***** RECORDS FOR THIS TASK
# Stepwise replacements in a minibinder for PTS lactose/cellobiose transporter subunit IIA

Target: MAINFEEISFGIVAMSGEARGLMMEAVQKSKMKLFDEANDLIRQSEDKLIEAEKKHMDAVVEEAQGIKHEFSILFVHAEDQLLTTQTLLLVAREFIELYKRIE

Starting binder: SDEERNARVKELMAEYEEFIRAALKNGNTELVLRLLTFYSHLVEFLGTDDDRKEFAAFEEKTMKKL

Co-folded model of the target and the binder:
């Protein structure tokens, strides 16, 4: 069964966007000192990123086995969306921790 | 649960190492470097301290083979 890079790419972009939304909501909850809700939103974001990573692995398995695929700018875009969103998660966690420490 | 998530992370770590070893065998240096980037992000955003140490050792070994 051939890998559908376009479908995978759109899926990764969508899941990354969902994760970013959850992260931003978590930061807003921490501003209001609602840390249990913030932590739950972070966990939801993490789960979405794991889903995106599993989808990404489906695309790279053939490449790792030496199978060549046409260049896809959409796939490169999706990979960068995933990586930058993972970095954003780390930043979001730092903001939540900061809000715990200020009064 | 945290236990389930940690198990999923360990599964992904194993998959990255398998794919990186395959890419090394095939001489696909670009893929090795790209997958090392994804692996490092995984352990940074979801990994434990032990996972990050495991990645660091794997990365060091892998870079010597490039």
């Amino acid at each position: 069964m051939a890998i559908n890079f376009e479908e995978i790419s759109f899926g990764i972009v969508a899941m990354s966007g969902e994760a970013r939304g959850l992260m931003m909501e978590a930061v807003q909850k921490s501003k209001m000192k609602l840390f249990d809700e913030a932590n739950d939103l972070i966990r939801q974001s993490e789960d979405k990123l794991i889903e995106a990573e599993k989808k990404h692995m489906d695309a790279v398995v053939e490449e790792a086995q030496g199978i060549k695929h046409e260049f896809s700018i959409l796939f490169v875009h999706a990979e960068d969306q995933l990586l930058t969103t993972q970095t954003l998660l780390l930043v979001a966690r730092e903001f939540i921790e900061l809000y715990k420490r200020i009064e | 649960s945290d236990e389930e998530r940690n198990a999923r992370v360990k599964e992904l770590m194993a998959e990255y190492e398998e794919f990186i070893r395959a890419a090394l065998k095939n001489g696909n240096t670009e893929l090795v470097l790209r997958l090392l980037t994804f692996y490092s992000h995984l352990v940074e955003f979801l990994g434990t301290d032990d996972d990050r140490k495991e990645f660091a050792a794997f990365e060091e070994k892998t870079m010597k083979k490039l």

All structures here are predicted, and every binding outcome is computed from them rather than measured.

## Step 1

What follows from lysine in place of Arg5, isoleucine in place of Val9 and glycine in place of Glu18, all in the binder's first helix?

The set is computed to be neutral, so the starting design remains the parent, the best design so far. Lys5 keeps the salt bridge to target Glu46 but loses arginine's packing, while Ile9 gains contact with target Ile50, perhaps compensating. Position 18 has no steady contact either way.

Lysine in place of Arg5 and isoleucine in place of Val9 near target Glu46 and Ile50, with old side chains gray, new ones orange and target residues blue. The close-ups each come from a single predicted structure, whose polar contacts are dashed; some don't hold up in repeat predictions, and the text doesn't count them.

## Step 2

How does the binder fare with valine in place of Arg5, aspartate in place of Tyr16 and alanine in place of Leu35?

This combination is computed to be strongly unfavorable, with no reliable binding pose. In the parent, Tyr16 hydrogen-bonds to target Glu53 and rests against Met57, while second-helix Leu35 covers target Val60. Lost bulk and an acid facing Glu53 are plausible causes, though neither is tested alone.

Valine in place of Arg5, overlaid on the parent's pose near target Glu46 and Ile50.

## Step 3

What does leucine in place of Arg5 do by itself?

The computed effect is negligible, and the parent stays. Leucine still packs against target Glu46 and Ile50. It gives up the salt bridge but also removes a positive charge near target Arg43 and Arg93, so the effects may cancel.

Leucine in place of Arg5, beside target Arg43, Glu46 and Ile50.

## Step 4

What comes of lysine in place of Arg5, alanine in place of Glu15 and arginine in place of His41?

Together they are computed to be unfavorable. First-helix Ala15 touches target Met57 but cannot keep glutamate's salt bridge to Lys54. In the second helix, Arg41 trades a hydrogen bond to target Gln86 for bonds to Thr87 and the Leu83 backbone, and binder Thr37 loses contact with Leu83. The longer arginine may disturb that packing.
**********
Wherever a line of the listing above contains the string "bridge", copy that line.

*REPLY TO THE TASK*
The set is computed to be neutral, so the starting design remains the parent, the best design so far. Lys5 keeps the salt bridge to target Glu46 but loses arginine's packing, while Ile9 gains contact with target Ile50, perhaps compensating. Position 18 has no steady contact either way.
The computed effect is negligible, and the parent stays. Leucine still packs against target Glu46 and Ile50. It gives up the salt bridge but also removes a positive charge near target Arg43 and Arg93, so the effects may cancel.
Together they are computed to be unfavorable. First-helix Ala15 touches target Met57 but cannot keep glutamate's salt bridge to Lys54. In the second helix, Arg41 trades a hydrogen bond to target Gln86 for bonds to Thr87 and the Leu83 backbone, and binder Thr37 loses contact with Leu83. The longer arginine may disturb that packing.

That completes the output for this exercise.